The entries below contain a line with "## Candidate 5" and a line with "Here is the". Retype exactly everything from the first down to the second, both included, and nothing else.
----- DATASET ENTRIES -----
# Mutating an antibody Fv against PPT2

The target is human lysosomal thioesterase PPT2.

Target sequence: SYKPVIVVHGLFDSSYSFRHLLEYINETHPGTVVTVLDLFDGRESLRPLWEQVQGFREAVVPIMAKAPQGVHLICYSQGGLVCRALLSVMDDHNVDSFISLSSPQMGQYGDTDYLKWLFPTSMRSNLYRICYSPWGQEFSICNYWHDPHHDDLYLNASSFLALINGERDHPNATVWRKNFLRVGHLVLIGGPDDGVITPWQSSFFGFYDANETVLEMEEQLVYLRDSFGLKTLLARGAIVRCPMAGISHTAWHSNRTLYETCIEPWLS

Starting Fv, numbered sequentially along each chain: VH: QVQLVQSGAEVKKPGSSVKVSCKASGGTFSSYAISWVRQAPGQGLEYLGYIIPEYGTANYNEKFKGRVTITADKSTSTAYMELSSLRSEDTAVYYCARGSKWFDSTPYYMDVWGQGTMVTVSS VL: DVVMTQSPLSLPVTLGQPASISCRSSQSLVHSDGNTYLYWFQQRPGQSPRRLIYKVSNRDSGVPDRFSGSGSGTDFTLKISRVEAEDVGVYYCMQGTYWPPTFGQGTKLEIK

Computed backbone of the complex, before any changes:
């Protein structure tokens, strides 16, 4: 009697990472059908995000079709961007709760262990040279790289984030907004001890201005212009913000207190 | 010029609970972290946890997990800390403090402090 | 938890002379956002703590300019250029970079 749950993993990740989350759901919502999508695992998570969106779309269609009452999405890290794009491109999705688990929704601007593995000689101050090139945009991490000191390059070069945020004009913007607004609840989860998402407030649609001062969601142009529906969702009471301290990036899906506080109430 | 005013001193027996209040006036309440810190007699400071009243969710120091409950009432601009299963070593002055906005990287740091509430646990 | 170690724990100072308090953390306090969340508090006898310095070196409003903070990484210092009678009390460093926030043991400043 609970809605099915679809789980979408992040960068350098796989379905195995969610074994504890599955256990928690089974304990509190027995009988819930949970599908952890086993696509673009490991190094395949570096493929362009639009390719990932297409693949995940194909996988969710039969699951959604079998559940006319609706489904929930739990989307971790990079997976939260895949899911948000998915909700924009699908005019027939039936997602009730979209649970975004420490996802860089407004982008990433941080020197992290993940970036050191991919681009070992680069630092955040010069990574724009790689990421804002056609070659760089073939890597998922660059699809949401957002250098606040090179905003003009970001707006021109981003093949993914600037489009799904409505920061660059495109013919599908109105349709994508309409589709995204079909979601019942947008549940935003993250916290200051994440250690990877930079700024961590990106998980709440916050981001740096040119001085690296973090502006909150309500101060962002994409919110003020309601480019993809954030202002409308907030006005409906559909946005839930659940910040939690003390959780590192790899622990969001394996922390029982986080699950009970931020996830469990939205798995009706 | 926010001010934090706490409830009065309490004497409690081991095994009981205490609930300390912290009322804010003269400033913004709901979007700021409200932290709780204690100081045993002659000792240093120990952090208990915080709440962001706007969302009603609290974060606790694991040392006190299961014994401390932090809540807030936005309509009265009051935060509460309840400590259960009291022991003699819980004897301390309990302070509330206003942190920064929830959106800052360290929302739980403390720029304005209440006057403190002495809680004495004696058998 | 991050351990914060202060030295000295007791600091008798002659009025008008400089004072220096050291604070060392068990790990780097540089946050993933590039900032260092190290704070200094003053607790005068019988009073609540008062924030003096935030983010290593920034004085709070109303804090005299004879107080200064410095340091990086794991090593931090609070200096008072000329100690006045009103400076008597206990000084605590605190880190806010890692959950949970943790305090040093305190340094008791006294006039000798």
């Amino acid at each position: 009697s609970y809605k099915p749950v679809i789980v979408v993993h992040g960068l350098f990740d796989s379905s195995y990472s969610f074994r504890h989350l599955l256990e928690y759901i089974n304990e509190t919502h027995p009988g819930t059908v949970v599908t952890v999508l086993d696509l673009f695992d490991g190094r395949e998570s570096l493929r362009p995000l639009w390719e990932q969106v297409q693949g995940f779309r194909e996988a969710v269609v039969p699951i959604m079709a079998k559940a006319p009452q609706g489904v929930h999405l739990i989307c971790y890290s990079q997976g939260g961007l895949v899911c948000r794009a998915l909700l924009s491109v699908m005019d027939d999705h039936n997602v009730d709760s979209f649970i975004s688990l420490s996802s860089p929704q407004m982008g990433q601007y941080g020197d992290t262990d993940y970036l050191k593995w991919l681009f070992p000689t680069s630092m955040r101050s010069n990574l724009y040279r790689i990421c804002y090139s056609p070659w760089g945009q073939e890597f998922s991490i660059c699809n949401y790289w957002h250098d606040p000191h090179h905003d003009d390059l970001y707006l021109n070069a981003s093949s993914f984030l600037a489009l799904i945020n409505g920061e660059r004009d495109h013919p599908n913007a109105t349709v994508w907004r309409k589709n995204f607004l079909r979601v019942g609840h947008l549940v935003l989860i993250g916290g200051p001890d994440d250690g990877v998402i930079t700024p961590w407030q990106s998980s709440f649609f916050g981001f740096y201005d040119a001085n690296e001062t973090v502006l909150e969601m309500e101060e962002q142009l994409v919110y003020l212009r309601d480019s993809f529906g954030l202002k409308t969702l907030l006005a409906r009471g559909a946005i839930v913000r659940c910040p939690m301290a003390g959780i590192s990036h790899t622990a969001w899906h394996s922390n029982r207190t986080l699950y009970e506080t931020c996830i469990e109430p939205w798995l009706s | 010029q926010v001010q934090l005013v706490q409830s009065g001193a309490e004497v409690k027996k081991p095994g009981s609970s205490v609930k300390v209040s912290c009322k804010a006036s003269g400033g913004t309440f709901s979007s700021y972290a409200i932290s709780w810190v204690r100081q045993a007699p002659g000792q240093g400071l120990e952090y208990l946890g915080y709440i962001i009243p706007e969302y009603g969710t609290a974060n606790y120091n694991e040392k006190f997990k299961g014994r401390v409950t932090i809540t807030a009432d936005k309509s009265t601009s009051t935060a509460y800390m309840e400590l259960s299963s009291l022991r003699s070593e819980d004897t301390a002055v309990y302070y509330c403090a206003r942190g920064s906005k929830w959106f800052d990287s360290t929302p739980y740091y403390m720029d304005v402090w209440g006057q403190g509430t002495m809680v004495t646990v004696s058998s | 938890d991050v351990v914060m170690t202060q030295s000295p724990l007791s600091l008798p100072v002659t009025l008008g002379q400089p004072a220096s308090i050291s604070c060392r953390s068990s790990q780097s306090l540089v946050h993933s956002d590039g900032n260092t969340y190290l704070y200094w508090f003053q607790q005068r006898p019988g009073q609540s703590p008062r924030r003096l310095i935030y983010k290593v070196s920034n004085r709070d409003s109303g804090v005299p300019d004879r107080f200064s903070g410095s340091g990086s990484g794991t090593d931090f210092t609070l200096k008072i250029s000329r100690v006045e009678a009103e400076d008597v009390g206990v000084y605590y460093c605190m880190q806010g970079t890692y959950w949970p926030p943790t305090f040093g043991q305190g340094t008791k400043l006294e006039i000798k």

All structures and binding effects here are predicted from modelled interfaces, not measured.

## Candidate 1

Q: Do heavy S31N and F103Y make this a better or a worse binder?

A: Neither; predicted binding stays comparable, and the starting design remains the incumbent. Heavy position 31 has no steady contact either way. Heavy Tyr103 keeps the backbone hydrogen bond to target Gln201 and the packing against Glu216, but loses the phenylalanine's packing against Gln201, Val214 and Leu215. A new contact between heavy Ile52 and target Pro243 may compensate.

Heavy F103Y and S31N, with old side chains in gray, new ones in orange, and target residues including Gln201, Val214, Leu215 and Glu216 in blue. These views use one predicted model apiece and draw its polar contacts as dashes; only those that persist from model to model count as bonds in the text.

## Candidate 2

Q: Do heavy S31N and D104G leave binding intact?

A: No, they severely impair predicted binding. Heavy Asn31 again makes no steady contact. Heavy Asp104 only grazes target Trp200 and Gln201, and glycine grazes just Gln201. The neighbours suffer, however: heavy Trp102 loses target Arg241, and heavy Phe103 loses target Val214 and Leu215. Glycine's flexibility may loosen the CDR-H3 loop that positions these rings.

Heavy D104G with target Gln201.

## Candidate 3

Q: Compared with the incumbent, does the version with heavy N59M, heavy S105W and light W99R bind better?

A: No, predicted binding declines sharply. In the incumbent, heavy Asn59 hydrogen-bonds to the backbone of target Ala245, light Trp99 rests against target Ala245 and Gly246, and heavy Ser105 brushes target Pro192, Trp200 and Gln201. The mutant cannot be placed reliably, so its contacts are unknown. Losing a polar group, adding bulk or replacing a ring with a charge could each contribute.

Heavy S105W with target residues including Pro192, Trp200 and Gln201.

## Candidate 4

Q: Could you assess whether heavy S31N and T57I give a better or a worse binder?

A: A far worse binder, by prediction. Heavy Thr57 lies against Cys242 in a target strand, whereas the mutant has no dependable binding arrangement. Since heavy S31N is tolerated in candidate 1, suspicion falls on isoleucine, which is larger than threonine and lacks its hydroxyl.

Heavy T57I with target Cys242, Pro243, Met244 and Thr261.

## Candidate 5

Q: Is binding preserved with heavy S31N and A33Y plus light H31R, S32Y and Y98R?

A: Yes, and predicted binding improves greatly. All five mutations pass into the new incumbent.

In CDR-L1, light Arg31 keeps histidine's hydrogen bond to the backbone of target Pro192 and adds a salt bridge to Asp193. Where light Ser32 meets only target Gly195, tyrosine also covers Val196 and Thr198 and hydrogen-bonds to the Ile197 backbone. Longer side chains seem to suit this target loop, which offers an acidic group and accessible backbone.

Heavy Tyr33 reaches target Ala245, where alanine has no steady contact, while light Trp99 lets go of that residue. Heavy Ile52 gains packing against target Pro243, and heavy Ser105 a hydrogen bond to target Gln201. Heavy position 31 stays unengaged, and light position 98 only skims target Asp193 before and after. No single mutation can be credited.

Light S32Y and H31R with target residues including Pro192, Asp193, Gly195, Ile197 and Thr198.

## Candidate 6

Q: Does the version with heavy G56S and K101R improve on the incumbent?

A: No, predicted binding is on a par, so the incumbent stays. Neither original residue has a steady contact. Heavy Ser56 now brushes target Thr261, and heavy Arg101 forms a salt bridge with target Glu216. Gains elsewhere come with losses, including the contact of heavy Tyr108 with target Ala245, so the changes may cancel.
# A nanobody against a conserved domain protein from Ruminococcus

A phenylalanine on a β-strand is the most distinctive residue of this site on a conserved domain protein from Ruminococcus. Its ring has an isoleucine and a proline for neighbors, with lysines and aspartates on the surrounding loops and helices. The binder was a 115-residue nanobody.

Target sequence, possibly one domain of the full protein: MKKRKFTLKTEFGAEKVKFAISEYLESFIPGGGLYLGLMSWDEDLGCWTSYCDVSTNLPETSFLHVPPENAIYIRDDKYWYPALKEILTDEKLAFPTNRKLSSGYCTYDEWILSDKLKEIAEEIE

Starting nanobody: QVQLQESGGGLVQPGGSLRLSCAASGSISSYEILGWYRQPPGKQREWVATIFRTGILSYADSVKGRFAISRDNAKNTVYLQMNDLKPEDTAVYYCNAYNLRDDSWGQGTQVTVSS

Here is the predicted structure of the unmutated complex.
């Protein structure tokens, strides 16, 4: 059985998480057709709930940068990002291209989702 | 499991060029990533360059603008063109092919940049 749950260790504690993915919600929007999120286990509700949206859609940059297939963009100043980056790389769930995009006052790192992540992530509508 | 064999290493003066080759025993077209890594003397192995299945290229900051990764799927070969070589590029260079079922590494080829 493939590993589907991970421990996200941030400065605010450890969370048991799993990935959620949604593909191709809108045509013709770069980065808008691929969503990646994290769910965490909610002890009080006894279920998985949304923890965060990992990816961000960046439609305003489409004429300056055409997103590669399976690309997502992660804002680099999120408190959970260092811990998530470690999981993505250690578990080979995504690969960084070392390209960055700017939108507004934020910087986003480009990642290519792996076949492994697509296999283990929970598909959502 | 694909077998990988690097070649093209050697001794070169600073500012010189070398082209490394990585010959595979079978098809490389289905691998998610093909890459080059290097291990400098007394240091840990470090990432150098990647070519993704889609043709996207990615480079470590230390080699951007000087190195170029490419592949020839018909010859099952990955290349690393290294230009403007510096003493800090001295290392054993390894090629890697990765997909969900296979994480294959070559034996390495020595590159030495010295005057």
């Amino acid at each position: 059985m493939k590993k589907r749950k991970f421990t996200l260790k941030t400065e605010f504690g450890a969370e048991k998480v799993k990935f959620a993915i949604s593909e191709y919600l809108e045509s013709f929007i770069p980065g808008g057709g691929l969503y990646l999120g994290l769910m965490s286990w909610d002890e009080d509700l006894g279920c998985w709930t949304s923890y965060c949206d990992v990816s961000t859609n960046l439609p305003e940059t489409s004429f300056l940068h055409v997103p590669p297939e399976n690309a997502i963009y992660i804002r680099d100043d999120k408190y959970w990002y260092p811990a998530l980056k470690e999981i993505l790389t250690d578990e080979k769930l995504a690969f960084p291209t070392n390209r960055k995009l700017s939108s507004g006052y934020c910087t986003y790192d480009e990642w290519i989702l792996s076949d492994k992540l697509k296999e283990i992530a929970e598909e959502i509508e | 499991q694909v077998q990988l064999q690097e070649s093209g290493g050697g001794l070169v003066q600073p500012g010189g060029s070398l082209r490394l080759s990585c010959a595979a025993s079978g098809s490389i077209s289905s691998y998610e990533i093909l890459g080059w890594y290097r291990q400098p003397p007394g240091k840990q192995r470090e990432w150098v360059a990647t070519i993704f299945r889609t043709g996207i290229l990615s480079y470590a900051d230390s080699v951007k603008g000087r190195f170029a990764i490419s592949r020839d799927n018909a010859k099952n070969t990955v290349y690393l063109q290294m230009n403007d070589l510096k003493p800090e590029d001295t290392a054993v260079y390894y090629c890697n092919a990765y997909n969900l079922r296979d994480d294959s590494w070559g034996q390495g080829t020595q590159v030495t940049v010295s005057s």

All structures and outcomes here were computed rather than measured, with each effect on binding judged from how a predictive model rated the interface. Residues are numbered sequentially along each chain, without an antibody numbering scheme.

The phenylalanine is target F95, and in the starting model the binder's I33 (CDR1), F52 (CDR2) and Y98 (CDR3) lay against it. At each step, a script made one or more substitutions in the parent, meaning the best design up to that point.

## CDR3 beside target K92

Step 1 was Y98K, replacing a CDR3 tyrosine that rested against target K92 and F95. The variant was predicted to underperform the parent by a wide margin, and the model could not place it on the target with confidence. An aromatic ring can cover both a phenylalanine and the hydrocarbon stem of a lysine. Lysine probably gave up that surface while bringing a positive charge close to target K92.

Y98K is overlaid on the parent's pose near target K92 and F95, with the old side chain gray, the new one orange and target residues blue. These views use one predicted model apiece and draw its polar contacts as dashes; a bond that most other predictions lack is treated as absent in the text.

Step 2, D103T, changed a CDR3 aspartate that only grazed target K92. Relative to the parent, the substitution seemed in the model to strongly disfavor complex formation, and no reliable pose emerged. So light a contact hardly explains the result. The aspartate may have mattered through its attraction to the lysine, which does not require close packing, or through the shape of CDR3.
-----
TASK OUTPUT
## Candidate 5

Q: Is binding preserved with heavy S31N and A33Y plus light H31R, S32Y and Y98R?

A: Yes, and predicted binding improves greatly. All five mutations pass into the new incumbent.

In CDR-L1, light Arg31 keeps histidine's hydrogen bond to the backbone of target Pro192 and adds a salt bridge to Asp193. Where light Ser32 meets only target Gly195, tyrosine also covers Val196 and Thr198 and hydrogen-bonds to the Ile197 backbone. Longer side chains seem to suit this target loop, which offers an acidic group and accessible backbone.

Heavy Tyr33 reaches target Ala245, where alanine has no steady contact, while light Trp99 lets go of that residue. Heavy Ile52 gains packing against target Pro243, and heavy Ser105 a hydrogen bond to target Gln201. Heavy position 31 stays unengaged, and light position 98 only skims target Asp193 before and after. No single mutation can be credited.

Light S32Y and H31R with target residues including Pro192, Asp193, Gly195, Ile197 and Thr198.

## Candidate 6

Q: Does the version with heavy G56S and K101R improve on the incumbent?

A: No, predicted binding is on a par, so the incumbent stays. Neither original residue has a steady contact. Heavy Ser56 now brushes target Thr261, and heavy Arg101 forms a salt bridge with target Glu216. Gains elsewhere come with losses, including the contact of heavy Tyr108 with target Ala245, so the changes may cancel.
# A nanobody against a conserved domain protein from Ruminococcus

A phenylalanine on a β-strand is the most distinctive residue of this site on a conserved domain protein from Ruminococcus. Its ring has an isoleucine and a proline for neighbors, with lysines and aspartates on the surrounding loops and helices. The binder was a 115-residue nanobody.

Target sequence, possibly one domain of the full protein: MKKRKFTLKTEFGAEKVKFAISEYLESFIPGGGLYLGLMSWDEDLGCWTSYCDVSTNLPETSFLHVPPENAIYIRDDKYWYPALKEILTDEKLAFPTNRKLSSGYCTYDEWILSDKLKEIAEEIE

Starting nanobody: QVQLQESGGGLVQPGGSLRLSCAASGSISSYEILGWYRQPPGKQREWVATIFRTGILSYADSVKGRFAISRDNAKNTVYLQMNDLKPEDTAVYYCNAYNLRDDSWGQGTQVTVSS

Here is the predicted structure of the unmutated complex.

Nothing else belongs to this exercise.